Example: predicting gamete types from independent assortment

Suppose an organism has two homologous pairs (so n = 2). Ignore crossing over.

  • For pair 1, a gamete can get maternal (M1) or paternal (P1).
  • For pair 2, a gamete can get maternal (M2) or paternal (P2).

Possible gamete chromosome combinations:

  • M1 + M2
  • M1 + P2
  • P1 + M2
  • P1 + P2

That’s 2^2 = 4 combinations—exactly what the formula predicts.

A common error is to multiply by 2 only once, forgetting that each homologous pair doubles the possibilities.

Example: connecting crossing over to phenotypic variation

Imagine genes for two traits are on the same chromosome. If the parent is heterozygous for both (A/a and B/b), crossing over can produce gametes with allele combinations that weren’t present on the original homologs.
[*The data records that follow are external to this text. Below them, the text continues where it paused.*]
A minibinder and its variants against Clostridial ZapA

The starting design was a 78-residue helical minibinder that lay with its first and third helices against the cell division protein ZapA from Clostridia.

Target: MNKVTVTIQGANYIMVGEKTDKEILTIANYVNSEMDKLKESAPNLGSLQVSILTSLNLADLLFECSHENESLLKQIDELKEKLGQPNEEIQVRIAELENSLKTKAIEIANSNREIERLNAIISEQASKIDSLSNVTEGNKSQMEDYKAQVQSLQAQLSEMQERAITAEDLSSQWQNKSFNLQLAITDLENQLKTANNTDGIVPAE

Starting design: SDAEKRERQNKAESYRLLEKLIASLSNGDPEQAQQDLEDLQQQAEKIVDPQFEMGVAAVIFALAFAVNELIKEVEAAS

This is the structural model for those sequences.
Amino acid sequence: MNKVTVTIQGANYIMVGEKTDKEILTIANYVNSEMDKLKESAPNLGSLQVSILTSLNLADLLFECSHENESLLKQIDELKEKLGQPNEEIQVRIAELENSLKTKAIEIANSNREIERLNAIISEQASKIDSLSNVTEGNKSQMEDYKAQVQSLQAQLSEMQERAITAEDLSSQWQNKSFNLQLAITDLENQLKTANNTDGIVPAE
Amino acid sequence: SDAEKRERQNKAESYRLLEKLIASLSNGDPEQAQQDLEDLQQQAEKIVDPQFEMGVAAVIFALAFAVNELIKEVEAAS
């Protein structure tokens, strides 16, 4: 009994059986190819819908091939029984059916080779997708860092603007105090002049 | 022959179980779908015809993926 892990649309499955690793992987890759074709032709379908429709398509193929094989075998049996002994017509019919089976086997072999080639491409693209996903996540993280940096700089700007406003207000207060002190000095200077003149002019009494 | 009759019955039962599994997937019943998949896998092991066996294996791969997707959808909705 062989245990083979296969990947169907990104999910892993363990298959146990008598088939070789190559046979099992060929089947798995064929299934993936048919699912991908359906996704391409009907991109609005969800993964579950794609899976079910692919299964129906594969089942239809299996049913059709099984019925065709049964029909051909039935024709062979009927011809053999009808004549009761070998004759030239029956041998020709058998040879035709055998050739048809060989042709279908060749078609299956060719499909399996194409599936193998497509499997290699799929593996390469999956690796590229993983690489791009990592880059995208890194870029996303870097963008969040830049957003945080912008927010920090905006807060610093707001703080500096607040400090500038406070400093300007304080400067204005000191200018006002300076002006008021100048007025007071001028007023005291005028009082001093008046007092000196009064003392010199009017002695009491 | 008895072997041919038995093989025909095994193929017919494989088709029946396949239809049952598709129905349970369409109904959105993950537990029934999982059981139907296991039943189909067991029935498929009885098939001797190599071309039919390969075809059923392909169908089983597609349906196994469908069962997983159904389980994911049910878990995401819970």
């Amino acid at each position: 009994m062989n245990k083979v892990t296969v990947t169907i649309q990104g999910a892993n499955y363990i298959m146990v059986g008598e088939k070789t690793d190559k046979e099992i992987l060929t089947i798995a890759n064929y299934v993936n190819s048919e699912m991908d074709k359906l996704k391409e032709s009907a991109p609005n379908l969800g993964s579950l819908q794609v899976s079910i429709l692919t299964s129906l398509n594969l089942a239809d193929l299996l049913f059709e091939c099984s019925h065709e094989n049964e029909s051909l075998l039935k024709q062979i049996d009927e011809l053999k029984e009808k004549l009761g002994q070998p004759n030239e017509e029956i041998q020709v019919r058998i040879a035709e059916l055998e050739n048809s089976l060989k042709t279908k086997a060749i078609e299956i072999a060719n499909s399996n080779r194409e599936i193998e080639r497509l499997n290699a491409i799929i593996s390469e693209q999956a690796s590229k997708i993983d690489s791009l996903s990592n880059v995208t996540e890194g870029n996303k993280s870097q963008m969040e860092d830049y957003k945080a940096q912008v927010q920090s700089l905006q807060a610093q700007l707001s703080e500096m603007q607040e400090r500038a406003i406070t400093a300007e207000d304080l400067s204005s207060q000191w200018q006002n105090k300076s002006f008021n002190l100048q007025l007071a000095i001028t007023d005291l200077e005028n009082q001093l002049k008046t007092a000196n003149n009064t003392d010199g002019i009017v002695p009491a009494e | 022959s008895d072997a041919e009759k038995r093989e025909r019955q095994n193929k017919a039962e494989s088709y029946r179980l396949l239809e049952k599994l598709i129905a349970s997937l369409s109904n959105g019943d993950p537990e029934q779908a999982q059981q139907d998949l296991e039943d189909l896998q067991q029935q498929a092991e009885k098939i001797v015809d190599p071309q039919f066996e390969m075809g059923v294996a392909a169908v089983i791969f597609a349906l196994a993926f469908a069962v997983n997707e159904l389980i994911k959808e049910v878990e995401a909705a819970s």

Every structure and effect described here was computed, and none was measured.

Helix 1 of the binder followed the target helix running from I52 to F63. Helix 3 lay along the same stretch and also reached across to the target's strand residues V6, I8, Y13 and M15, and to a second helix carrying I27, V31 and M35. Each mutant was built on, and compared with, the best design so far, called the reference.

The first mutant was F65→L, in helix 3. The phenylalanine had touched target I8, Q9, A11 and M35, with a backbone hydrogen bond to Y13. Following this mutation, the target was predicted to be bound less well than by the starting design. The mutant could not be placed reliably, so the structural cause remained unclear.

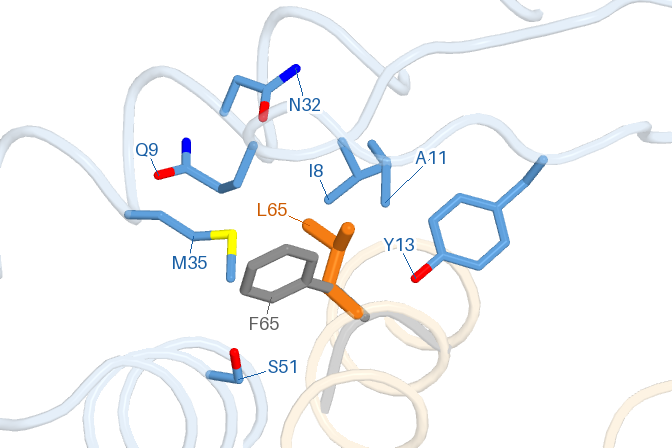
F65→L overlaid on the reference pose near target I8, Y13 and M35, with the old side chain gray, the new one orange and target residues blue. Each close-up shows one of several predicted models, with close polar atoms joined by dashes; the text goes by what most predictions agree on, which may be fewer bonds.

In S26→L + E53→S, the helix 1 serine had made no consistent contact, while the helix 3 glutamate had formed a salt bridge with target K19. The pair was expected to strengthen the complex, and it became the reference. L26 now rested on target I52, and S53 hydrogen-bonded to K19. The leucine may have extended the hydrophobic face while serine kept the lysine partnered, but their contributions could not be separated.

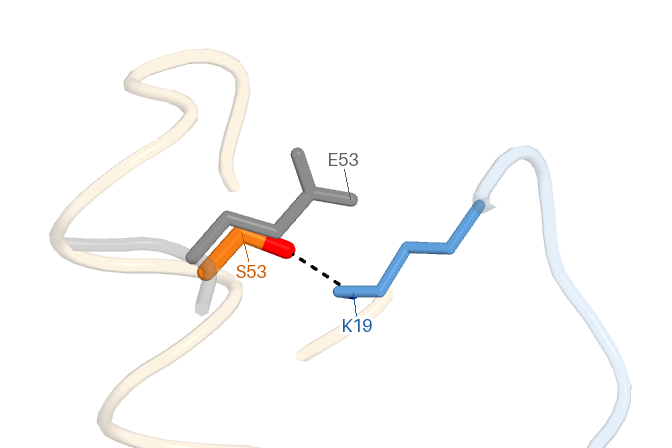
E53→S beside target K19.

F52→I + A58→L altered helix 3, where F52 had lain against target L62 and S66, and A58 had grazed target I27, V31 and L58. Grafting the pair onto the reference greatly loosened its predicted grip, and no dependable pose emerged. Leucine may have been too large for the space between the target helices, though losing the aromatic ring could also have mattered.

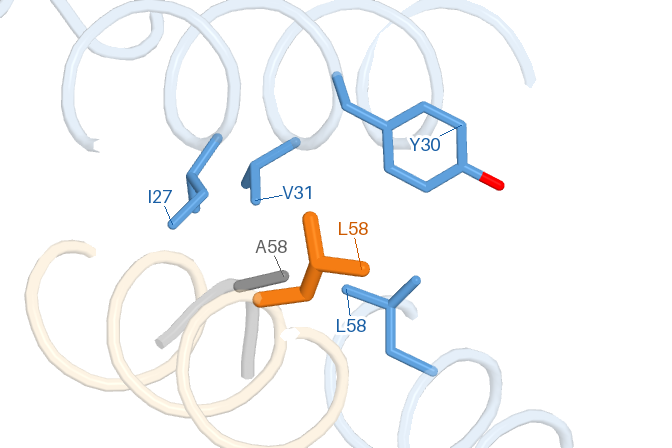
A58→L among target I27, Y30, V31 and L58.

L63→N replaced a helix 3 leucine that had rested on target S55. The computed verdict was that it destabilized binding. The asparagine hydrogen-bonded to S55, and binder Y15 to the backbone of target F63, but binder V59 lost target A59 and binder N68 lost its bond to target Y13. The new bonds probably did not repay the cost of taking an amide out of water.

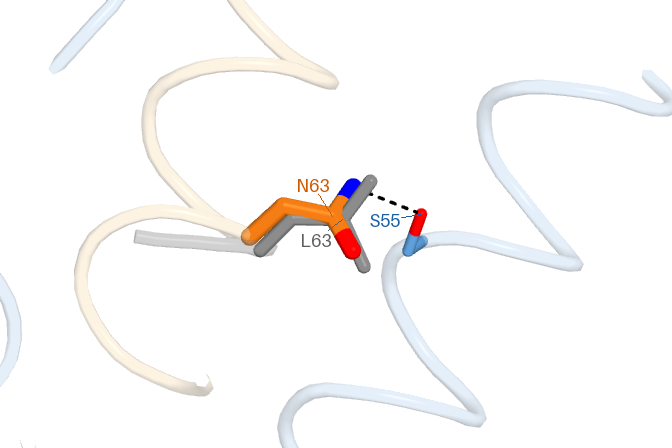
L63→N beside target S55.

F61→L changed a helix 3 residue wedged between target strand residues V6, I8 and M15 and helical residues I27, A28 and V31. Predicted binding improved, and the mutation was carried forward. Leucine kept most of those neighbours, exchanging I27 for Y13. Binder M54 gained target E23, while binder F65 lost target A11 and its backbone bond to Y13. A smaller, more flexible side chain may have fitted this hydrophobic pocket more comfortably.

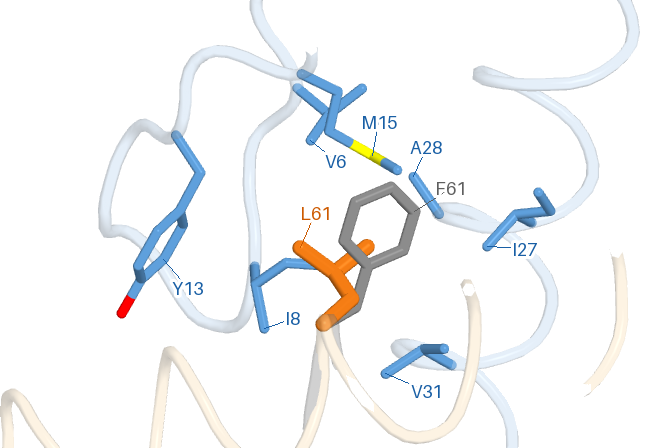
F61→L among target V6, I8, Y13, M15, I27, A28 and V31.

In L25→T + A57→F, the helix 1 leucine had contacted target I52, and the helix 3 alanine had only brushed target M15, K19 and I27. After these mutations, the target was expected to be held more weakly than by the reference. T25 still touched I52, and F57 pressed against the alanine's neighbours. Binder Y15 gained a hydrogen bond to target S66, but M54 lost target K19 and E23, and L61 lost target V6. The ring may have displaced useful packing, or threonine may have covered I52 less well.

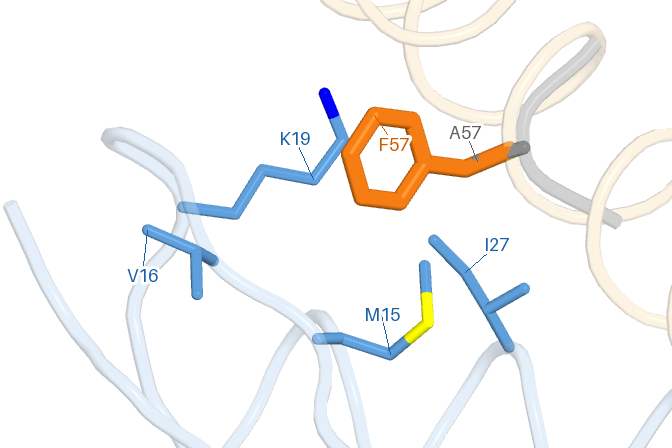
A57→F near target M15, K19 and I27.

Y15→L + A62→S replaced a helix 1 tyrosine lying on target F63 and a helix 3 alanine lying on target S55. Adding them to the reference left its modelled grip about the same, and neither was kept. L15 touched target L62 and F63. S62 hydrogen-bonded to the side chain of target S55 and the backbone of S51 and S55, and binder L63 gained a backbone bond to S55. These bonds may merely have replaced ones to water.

That means offspring can show trait combinations that are rarer when genes are tightly linked—but become more common as crossing over between the genes becomes more likely.

On AP Biology, you’re often not asked to compute an exact recombination frequency; instead, you’re asked to explain qualitatively why linked genes don’t assort independently and how crossing over changes expected outcomes.

Exam Focus
  • Typical question patterns:
    • “Explain how meiosis generates genetic variation” prompts—expect to mention crossing over and independent assortment (and often random fertilization).
    • Allele-on-chromosome diagrams asking you to identify recombinant vs parental chromatids or gametes.
    • Simple probability/combination reasoning using 2^n for independent assortment.
  • Common mistakes:
    • Claiming that independent assortment shuffles alleles within a chromosome (that’s crossing over); independent assortment shuffles whole homologs.
    • Placing crossing over in Metaphase I or Anaphase I; it occurs in Prophase I during synapsis.
    • Treating all gametes from one meiosis as identical; because of crossing over and assortment, they are typically genetically distinct.